Please send me an email if you're interested in learning more about any of these projects.
This project examines the impact of nuclear proliferation on regime durability and leader survival, proposing two mechanisms for this interaction. First, a bomb program can generate internal legitimacy by rallying support among domestic audiences. Such initiatives are particularly valuable following contentious successions, providing new leaders with a means of consolidating their rule. Second, successful proliferation attempts can boost external security by preventing regime collapse, either deterring foreign intervention or entrapping great powers into providing costly support to tentative allies. I rely on a mixed-methods research design to test these arguments. Survival analysis, Bayesian modeling, and a battery of robustness tests establish a baseline domestic hazard rate relative to nuclear activity. Next, two in-depth case studies trace the processes linking proliferation and political survival in Israel and South Africa. The analysis concludes with fifteen vignettes that highlight the generalizability and limitations of my theoretical framework.
Can an implementation-driven analysis of project success be used as a more granular measure for assessing World Bank project Effectiveness? By focusing on how projects perform, we attempt to capture variation hitherto unexplored in the aid effectiveness literature. This offers greater precision for diagnosing implementation challenges throughout the project cycle, producing a cross-cutting instrument that reaches across the country-, time-, and sector- based approaches. Using newly-coded data from the Global Delivery Initiative’s “Delivery Challenges in Operations for Development Effectiveness” (DeCODE) database and indicators from over 5000 lending projects (1995-2015), we examine project performance and the achievement of development objectives across 42 specific delivery challenges. Bayesian model averaging is used to holistically assess the relative impact of each challenge alongside a battery of structural and contextual covariates. We find that flaws in project design, ineffective monitoring, and weak organizational capacity have systematically hindered the Bank’s performance and the achievement of indicators. Conversely, while financial instability and weaknesses in stakeholder engagement can hinder success, their identification and treatment ultimately improves project performance.

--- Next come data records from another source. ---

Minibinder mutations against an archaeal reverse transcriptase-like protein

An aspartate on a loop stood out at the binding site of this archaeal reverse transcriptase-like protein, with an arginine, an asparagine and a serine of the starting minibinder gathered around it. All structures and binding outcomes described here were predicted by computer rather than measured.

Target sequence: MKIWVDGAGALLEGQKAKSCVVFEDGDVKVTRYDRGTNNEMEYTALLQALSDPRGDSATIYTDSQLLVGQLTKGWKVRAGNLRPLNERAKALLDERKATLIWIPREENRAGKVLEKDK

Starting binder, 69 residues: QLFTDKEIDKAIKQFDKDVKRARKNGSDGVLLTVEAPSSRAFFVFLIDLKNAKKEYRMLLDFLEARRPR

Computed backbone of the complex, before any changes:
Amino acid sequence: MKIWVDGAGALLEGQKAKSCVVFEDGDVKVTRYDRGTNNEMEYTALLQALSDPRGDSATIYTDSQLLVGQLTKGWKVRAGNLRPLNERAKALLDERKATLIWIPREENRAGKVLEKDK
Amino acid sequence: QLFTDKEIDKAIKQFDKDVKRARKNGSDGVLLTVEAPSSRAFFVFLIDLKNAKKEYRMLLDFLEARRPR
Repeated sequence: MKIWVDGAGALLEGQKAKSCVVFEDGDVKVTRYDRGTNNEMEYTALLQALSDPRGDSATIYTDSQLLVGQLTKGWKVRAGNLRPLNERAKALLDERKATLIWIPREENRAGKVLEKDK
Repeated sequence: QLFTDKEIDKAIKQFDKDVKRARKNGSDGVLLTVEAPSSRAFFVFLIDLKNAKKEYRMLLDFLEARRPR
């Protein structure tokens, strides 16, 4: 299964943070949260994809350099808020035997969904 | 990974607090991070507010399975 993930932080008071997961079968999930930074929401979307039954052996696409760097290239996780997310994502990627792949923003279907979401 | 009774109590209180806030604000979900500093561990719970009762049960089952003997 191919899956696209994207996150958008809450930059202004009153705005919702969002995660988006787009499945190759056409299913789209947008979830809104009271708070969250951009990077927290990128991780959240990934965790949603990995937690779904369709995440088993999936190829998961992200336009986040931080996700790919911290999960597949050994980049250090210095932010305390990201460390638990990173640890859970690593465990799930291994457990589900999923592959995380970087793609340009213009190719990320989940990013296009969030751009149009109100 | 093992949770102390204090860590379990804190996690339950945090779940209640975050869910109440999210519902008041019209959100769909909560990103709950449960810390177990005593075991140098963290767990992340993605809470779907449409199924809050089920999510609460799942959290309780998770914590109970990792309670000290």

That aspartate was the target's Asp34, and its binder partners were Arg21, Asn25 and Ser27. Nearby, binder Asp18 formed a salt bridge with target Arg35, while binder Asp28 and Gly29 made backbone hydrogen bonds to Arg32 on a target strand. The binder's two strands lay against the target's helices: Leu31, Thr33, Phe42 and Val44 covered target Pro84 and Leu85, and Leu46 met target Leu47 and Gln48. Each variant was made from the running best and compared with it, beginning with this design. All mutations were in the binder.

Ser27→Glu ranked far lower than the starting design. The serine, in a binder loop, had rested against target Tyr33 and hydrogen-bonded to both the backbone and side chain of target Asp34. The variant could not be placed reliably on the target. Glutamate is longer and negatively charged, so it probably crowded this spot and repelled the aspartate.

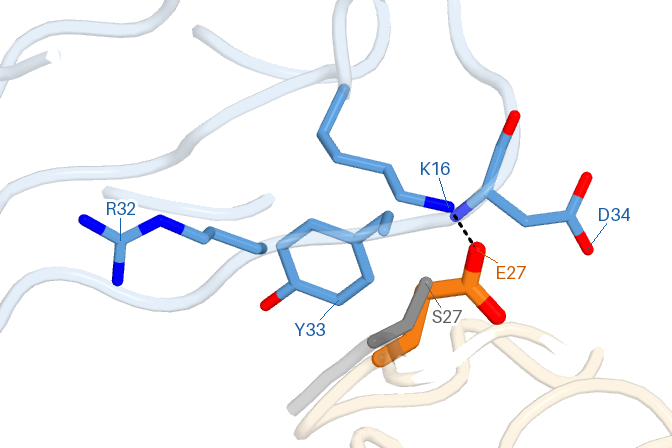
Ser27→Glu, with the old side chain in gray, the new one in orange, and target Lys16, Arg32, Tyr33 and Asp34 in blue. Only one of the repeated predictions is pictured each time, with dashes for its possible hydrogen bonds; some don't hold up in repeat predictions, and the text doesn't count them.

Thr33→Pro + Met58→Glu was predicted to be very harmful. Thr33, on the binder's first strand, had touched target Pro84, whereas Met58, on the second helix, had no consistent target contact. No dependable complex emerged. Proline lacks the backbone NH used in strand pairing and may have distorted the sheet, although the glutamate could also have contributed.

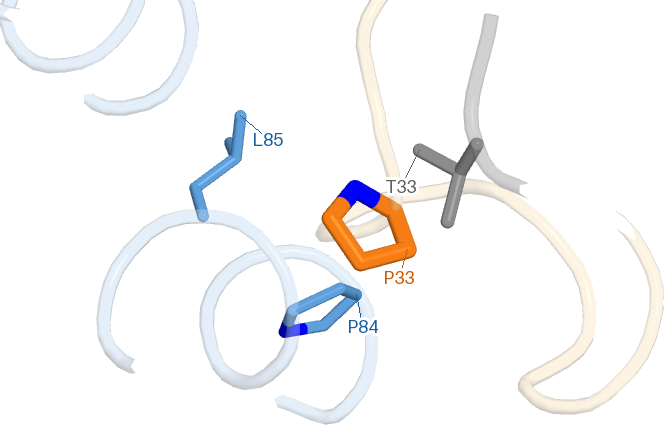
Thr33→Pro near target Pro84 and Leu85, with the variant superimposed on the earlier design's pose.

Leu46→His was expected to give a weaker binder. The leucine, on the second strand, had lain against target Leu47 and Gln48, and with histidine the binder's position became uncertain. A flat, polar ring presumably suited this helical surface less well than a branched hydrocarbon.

The post-tenure fate of leaders influences conflict escalation, duration, and termination. Golden parachute offers to embattled leaders can help mitigate the costs of a prolonged intrastate conflict by providing the incumbent a safe exit. However, the number of verified cases of a leader receiving and accepting a golden parachute offer remains small. Using a formal model of conflict termination, this paper seeks to identify the conditions under which embattled leaders accept such offers. We find that golden parachute can create a moral hazard, giving incumbents a fallback option and incentivizing them to fight harder or stall for time. The model also indicates that leaders are unlikely to accept offers unless the terms are very generous; however, the high costs of conflict that might justify generous offers also make it difficult for patrons to extend immunity to leaders who have violated human rights. We present these findings alongside a case study on Manuel Noriega's ouster from Panama in the late 1980s.
Recent empirical brush-clearing exercises have suggested that few if any of the established determinants of proliferation have a substantive impact on the pursuit and acquisition of nuclear weapons. However, such exercises risk under-emphasizing important effects by failing to account for missing data, model sensitivity, and variable selection issues that can lead to Type II errors. Using a panel dataset of 163 variables aggregated into 13 conceptual categories (1945-2015), this paper conducts an exhaustive analysis of the established determinants of nuclear proliferation. After accounting for missingness and collinearity issues, an iterated Bayesian logistic regression approach used to examine a model space of over 74.5 billion unique specifications across over 20 meta-specifications. We triangulate the impact of different explanations for proliferation across differently coded measures, showing that a handful of supply- and demand-side indicators are consistently informative as correlates of proliferation. Specifically, factors such as urbanization, industrial capacity, regional conflict, and enduring rivalry have a substantial impact on the pursuit and acquisition of nuclear weapons. Our findings address a larger debate in the literature on proliferation, while our methodological approach contributes to discussions of quantitative research transparency and replicability.